*** Block opens ***

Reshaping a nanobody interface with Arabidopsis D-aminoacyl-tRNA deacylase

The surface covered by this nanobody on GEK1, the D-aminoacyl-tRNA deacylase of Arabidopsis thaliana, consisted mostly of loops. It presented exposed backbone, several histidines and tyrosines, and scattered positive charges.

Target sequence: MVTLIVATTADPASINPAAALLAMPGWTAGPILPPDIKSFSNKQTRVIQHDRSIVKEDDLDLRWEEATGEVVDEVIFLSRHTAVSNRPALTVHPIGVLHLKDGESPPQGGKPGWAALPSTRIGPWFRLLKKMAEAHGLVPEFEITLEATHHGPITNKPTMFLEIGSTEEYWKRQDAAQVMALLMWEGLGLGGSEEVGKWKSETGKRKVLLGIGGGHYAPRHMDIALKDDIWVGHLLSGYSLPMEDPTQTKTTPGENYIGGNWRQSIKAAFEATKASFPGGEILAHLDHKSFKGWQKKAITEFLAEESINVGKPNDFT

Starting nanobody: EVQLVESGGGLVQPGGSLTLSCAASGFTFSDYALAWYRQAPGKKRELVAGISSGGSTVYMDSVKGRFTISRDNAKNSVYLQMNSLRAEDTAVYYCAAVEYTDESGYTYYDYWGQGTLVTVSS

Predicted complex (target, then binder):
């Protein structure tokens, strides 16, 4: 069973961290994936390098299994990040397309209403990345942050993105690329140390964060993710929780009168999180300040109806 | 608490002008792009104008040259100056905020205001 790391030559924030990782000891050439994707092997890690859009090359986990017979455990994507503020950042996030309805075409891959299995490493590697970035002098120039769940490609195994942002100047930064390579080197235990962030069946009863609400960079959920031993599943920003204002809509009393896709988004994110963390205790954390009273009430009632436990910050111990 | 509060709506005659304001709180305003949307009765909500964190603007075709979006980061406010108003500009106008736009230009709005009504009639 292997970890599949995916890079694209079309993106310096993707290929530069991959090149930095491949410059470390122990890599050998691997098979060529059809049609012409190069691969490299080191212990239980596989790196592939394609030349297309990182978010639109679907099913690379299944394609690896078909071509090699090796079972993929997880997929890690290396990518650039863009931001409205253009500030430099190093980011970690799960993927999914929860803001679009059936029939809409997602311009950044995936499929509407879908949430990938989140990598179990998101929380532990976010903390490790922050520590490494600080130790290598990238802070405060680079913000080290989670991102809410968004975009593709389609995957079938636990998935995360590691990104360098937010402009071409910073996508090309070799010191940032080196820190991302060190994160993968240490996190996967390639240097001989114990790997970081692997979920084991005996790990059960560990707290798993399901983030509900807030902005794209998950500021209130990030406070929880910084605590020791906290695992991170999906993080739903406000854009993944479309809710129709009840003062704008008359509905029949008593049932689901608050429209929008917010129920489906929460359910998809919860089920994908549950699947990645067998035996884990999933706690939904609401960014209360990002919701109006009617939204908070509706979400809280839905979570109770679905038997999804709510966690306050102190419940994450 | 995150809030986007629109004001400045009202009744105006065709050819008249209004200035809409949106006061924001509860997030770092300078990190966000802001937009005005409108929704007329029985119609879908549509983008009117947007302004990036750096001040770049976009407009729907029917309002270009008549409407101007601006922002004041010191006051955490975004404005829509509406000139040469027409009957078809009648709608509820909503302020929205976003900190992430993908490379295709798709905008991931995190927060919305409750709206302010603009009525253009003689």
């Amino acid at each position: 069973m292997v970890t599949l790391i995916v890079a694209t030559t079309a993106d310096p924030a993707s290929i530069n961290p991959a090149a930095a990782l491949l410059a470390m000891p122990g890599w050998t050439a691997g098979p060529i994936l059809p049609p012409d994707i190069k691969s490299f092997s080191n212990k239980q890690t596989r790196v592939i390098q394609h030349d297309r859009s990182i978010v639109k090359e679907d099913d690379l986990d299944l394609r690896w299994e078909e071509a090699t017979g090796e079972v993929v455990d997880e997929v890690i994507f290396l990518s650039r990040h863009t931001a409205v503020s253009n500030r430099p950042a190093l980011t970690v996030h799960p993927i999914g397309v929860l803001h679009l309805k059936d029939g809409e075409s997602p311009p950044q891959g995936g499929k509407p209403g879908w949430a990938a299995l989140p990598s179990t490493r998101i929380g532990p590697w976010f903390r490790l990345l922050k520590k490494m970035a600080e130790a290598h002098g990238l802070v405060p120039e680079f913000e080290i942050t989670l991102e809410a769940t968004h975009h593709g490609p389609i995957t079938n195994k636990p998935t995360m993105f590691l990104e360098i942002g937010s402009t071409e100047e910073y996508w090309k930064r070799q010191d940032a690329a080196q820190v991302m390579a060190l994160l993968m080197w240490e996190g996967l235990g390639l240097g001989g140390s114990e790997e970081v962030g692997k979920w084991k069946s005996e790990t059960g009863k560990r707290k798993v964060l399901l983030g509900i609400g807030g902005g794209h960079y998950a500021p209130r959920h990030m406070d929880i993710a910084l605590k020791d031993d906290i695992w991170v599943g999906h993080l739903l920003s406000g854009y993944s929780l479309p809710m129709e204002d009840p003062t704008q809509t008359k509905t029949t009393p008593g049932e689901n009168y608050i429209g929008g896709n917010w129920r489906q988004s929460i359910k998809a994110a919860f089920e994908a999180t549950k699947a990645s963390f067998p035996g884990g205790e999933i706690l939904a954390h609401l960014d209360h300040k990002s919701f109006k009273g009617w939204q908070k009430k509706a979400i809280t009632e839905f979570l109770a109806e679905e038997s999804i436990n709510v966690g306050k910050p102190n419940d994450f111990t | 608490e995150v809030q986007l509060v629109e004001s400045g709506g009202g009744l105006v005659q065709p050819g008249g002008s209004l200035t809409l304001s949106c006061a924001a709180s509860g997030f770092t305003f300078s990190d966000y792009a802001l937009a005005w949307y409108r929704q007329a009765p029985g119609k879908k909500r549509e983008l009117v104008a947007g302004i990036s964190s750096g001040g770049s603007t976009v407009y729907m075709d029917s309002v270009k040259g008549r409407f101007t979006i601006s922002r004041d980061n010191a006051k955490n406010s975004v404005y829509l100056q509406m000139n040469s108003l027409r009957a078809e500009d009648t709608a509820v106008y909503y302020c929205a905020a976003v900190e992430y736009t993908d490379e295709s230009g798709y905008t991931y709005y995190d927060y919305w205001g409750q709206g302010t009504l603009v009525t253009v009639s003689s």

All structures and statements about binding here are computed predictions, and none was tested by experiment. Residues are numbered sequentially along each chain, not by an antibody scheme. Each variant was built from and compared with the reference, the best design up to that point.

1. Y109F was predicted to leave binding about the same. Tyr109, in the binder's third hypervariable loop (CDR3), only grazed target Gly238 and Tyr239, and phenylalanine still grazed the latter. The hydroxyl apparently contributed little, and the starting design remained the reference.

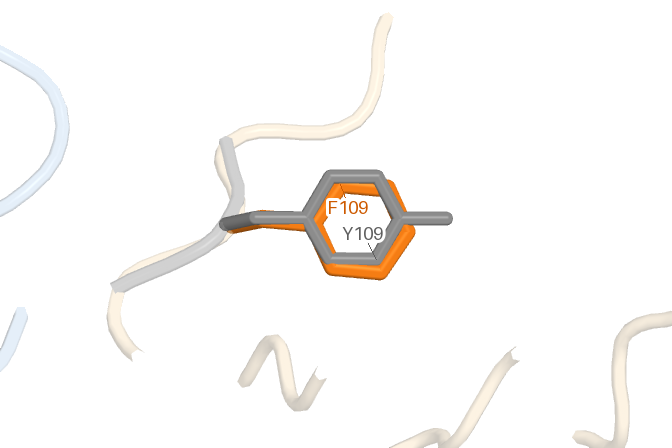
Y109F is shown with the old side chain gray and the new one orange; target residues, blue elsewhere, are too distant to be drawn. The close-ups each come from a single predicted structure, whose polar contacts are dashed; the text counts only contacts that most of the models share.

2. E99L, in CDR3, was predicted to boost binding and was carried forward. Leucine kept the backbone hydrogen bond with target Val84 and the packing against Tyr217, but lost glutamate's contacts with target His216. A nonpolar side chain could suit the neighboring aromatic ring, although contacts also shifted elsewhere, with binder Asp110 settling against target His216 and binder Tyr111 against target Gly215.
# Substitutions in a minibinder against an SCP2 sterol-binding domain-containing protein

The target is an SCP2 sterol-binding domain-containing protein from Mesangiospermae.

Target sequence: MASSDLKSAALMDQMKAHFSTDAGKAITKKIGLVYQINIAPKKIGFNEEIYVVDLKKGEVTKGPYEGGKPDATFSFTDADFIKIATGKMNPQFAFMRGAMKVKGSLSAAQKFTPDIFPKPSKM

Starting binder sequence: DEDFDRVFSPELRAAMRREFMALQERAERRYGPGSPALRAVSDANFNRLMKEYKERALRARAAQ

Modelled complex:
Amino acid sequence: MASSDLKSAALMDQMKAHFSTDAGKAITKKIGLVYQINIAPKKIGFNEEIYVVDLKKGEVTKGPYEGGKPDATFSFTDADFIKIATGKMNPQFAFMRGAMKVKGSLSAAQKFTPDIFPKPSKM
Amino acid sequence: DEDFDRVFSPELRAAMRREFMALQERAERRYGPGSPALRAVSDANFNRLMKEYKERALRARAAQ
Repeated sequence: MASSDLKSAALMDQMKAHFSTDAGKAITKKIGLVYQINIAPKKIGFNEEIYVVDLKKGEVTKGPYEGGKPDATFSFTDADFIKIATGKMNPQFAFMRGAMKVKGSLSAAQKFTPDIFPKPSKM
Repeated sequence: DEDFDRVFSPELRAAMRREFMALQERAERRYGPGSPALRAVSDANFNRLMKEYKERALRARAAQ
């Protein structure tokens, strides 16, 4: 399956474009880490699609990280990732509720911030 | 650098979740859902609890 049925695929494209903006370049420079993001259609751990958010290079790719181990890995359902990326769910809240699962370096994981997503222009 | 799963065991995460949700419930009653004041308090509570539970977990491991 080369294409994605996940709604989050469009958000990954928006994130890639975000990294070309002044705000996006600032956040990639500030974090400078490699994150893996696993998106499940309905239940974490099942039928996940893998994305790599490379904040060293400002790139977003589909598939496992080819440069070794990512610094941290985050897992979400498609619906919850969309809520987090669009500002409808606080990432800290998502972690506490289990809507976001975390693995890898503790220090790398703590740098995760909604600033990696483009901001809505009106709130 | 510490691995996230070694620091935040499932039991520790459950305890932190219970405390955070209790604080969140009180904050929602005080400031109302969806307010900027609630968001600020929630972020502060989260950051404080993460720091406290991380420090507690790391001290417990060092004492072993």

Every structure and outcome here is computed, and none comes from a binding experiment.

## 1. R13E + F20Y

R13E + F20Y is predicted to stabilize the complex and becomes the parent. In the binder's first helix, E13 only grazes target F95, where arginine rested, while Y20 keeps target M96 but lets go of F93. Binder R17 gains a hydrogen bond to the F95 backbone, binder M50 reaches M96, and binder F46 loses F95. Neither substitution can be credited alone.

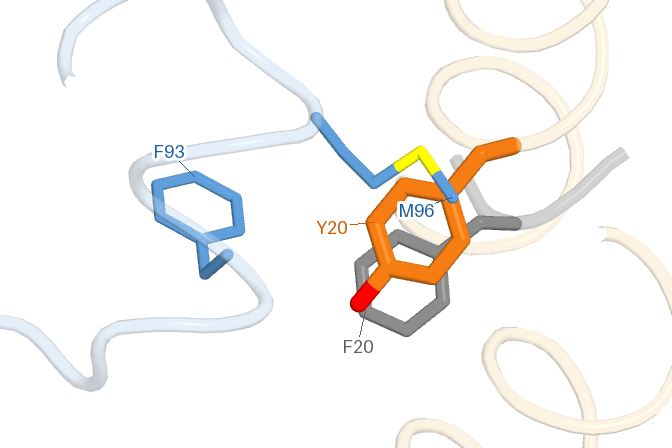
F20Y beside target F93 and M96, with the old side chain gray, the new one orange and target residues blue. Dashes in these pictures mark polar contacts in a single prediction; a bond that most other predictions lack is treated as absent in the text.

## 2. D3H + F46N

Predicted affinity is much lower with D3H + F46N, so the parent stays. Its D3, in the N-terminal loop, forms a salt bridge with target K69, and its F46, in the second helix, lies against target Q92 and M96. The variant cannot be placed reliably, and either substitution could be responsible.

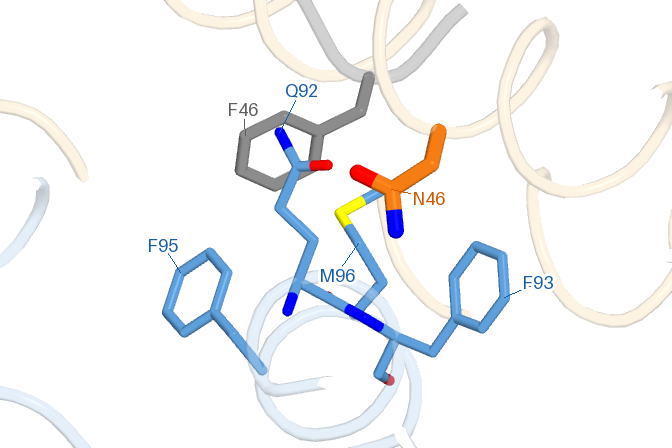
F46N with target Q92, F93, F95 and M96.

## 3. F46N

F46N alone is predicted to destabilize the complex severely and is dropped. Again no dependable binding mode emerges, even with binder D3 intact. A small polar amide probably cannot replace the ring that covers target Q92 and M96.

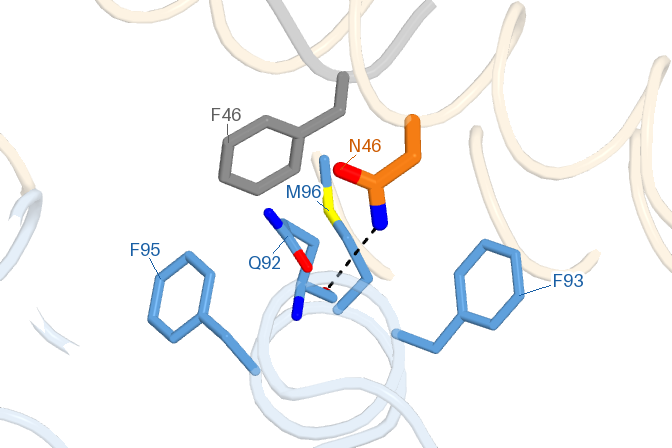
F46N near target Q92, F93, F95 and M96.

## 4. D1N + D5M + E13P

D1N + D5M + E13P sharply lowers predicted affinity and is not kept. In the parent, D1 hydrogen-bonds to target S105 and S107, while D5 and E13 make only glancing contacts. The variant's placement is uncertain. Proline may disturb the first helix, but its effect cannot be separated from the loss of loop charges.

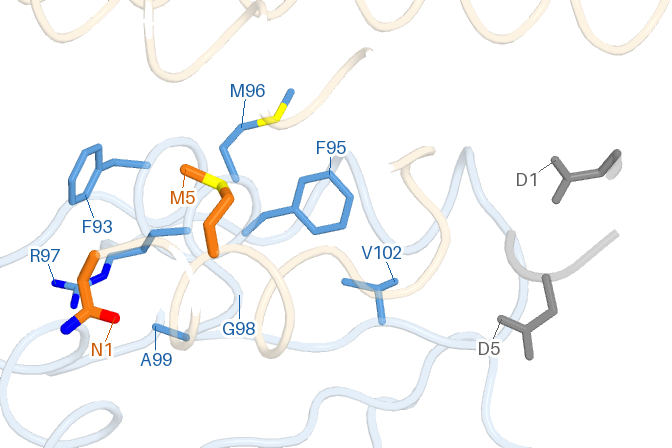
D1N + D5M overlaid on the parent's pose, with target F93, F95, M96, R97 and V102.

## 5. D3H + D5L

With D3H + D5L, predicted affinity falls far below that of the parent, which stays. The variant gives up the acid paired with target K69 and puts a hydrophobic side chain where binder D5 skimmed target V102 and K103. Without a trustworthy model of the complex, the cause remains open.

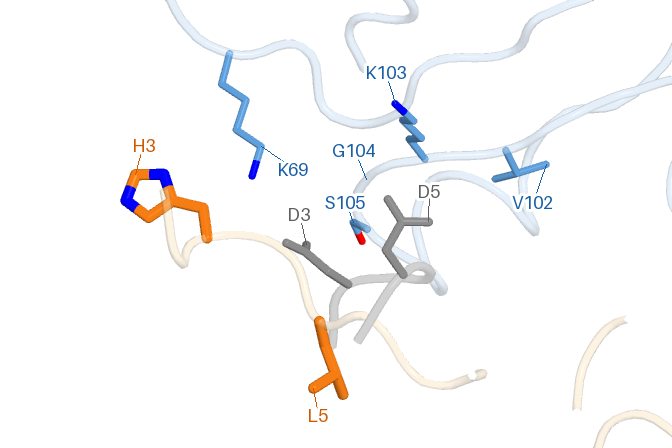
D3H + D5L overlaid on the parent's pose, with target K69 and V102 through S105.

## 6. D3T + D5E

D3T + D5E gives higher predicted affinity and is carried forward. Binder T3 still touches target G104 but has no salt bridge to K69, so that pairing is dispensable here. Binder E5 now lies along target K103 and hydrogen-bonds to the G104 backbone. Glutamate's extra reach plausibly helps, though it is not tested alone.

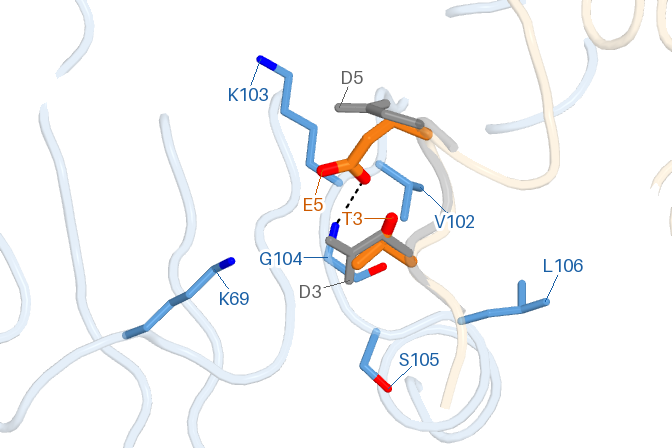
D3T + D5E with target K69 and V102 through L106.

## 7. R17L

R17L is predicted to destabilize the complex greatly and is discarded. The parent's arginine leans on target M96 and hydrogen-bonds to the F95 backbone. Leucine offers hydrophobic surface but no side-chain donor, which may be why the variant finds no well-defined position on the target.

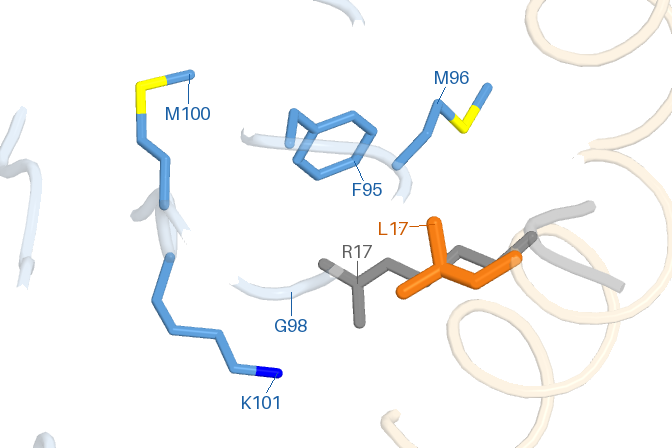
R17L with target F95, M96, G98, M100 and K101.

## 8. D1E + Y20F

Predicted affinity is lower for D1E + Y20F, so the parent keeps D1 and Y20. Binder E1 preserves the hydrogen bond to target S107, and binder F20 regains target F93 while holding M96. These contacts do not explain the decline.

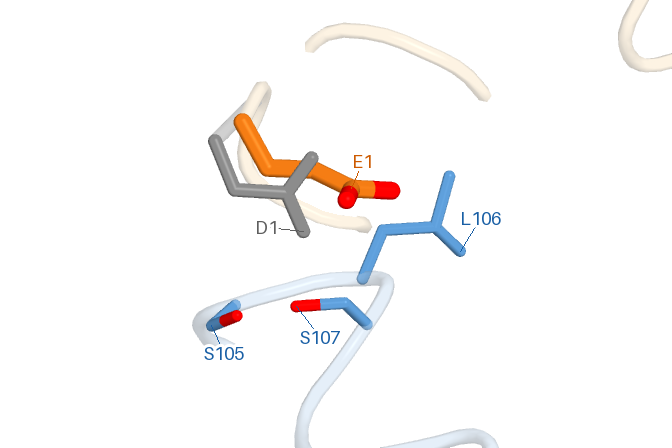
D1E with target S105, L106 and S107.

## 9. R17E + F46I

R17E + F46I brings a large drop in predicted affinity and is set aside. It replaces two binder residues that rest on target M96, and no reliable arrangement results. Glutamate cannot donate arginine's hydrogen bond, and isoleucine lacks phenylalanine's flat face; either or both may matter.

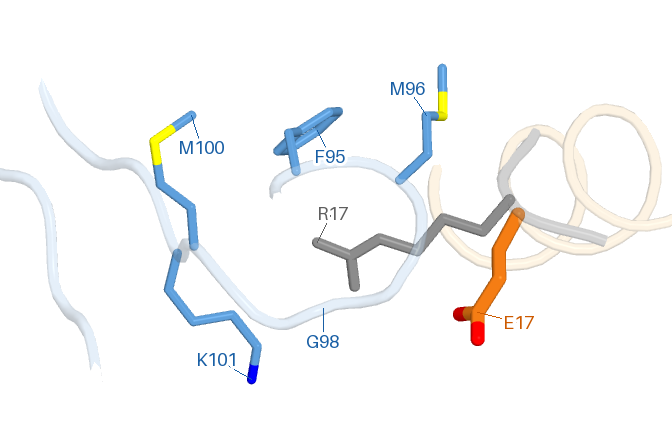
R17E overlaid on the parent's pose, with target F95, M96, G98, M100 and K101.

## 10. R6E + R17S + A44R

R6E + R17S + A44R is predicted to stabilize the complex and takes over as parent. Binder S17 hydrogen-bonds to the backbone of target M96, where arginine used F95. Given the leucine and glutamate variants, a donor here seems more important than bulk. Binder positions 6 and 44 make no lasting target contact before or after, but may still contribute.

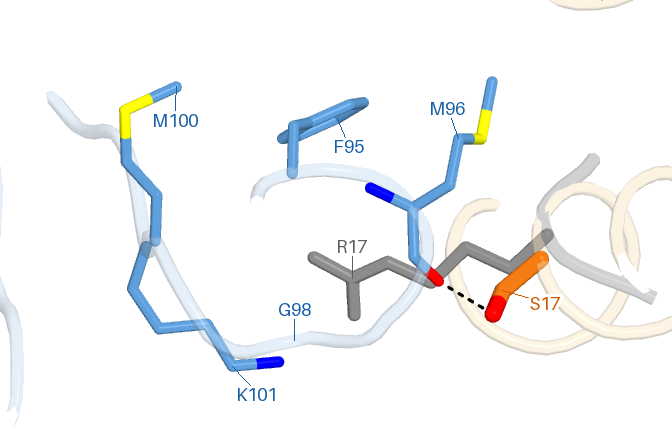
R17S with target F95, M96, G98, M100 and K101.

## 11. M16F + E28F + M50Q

*** Block closes ***

Throughout the records above, find the lines in which the word "predictions" appears and return them.

All structures and statements about binding here are computed predictions, and none was tested by experiment. Residues are numbered sequentially along each chain, not by an antibody scheme. Each variant was built from and compared with the reference, the best design up to that point.
F20Y beside target F93 and M96, with the old side chain gray, the new one orange and target residues blue. Dashes in these pictures mark polar contacts in a single prediction; a bond that most other predictions lack is treated as absent in the text.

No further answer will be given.